Exercise directions: Working down the material below, reproduce exactly every line from the one containing "R60->K near target" to the last line, and only those.

Record excerpts:
--- START ---

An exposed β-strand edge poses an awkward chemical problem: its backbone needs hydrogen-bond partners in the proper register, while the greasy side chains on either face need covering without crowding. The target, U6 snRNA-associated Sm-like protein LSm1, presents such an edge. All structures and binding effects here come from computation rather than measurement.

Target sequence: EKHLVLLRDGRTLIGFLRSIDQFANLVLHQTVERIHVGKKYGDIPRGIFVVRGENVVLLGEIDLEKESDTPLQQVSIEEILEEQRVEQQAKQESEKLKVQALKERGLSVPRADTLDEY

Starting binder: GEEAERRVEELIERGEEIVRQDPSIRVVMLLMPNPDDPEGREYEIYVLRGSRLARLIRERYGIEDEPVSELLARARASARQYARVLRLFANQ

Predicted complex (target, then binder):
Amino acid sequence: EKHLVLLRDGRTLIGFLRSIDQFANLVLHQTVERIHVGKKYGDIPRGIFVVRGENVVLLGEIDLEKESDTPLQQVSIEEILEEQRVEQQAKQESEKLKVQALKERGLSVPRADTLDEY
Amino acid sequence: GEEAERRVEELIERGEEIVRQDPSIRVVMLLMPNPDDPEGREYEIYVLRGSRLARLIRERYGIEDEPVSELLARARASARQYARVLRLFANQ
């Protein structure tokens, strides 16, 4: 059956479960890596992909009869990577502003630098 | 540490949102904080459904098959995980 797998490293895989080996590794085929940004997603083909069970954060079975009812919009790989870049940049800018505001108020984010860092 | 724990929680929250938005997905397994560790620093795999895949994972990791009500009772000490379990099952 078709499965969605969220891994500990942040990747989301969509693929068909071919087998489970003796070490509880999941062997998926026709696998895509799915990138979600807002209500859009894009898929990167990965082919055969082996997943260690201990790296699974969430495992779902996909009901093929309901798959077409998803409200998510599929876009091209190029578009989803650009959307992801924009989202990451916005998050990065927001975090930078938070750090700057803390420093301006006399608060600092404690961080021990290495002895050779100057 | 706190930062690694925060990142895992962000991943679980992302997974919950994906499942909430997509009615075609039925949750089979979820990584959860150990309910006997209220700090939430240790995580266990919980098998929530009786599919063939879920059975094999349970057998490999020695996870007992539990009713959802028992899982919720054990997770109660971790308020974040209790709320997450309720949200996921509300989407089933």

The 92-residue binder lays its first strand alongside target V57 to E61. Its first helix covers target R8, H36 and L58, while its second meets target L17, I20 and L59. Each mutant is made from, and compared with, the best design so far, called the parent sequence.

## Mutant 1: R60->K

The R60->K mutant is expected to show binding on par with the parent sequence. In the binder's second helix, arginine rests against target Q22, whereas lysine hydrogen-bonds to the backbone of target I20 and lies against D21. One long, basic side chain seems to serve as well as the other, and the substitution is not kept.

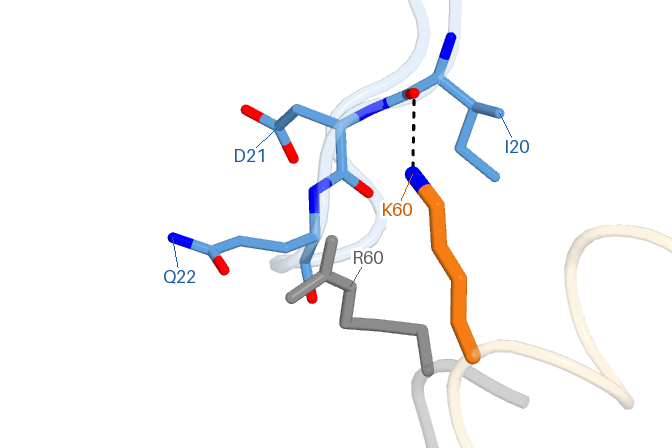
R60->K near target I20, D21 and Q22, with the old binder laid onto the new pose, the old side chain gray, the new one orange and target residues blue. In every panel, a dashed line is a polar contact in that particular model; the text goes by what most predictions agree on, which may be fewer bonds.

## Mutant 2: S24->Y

--- END ---

Output of the task:
R60->K near target I20, D21 and Q22, with the old binder laid onto the new pose, the old side chain gray, the new one orange and target residues blue. In every panel, a dashed line is a polar contact in that particular model; the text goes by what most predictions agree on, which may be fewer bonds.

## Mutant 2: S24->Y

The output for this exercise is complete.